- Born: September 25, 1910 Astrakhan, Astrakhan Governorate, Russian Empire
- Died: April 30, 1995 (aged 84) Baku, Azerbaijan
- Citizenship: Russian empire USSR Azerbaijan
- Occupation: Theatre actor
- Awards: People's Artist of the Azerbaijan SSR Order of the Red Banner of Labour Order of the Badge of Honour

= Sergei Yakushev =

Sergei Ilyich Yakushev (Серге́й Ильи́ч Я́кушев, September 25, 1910 – April 30, 1995) was a Soviet and Azerbaijani actor and Deputy of the 6th–8th convocation of the Supreme Soviet of the Azerbaijan SSR.

== Biography ==
Sergei Yakushev was born on September 25, 1910, in Astrakhan. He began his stage career in 1931 at the Lensovet Theatre and graduated in 1933 from the State Institute of Theatre Arts (GITIS) in Moscow.

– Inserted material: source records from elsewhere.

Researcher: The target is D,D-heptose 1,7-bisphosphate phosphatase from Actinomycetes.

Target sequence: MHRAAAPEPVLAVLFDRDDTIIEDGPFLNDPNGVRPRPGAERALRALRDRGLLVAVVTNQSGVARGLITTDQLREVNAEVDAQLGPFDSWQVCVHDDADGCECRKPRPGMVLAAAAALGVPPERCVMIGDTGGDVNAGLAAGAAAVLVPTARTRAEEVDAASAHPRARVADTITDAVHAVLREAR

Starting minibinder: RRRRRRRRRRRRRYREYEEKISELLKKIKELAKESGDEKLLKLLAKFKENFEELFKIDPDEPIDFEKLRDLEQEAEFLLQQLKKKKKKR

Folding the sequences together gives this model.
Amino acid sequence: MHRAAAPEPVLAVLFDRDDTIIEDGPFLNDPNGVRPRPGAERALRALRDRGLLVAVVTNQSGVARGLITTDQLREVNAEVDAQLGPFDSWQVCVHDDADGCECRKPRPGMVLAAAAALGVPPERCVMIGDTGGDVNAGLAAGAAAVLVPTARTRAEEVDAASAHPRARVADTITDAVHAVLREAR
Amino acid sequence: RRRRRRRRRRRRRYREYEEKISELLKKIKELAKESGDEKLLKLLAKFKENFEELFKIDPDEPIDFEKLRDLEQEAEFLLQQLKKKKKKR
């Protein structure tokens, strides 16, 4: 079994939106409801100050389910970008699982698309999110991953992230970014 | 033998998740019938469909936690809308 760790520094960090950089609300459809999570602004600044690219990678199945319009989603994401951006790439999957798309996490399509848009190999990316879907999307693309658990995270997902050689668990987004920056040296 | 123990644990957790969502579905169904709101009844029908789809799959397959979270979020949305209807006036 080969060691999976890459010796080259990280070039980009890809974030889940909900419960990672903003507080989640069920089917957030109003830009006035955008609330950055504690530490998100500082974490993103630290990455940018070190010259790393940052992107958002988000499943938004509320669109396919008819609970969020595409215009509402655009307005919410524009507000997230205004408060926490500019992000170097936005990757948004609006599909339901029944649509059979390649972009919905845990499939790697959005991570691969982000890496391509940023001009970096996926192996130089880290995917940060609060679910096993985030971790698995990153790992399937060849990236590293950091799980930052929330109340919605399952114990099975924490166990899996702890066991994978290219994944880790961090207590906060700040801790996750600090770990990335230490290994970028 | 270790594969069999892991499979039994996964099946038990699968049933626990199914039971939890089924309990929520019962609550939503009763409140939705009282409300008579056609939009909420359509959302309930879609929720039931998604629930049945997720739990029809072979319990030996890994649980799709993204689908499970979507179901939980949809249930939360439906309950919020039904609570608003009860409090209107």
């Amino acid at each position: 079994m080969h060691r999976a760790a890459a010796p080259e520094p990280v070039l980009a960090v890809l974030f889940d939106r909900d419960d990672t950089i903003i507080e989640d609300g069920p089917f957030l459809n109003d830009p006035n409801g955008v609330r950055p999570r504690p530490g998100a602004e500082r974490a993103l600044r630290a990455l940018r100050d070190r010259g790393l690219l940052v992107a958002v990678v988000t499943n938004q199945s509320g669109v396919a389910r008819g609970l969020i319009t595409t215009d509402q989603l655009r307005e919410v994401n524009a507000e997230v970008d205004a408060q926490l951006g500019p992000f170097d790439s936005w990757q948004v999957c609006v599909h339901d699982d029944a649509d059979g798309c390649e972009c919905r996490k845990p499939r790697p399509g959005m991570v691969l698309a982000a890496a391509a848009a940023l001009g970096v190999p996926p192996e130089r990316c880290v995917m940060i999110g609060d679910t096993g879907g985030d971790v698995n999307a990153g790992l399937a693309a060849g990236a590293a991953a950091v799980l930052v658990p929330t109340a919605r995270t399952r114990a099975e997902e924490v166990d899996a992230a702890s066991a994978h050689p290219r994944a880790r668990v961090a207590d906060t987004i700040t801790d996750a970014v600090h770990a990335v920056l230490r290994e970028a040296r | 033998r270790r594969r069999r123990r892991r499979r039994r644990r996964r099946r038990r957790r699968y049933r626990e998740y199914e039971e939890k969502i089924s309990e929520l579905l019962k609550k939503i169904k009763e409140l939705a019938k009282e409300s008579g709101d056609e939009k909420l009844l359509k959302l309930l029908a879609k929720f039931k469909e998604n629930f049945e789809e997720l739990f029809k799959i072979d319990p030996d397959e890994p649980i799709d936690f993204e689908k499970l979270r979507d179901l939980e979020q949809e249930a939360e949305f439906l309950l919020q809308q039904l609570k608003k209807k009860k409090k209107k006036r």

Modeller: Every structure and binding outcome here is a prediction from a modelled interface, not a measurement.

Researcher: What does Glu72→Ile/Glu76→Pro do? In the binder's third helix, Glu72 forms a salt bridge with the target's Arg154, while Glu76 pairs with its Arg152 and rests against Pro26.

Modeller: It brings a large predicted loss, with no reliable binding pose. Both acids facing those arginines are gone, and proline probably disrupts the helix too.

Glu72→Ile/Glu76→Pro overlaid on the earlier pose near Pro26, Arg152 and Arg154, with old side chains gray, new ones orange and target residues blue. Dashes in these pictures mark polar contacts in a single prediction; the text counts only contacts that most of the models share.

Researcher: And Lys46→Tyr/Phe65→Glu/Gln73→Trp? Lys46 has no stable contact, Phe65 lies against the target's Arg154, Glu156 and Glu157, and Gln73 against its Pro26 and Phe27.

He served in the Soviet Army from 1934 to 1935. From 1936 to 1948 he worked in the Leningrad, Stalinabad and Irkutsk theaters. From 1948 he worked as an actor at the Azerbaijan State Russian Drama Theater, from 1959 to 1968 as a director, and from 1968 as an actor again.

Sergei Yakushev had been a member of the CPSU since 1942, a deputy of the Supreme Soviet of the Azerbaijan SSR of the 6th–8th convocation, as well as a member of the Commission on Public Education, Science and Culture.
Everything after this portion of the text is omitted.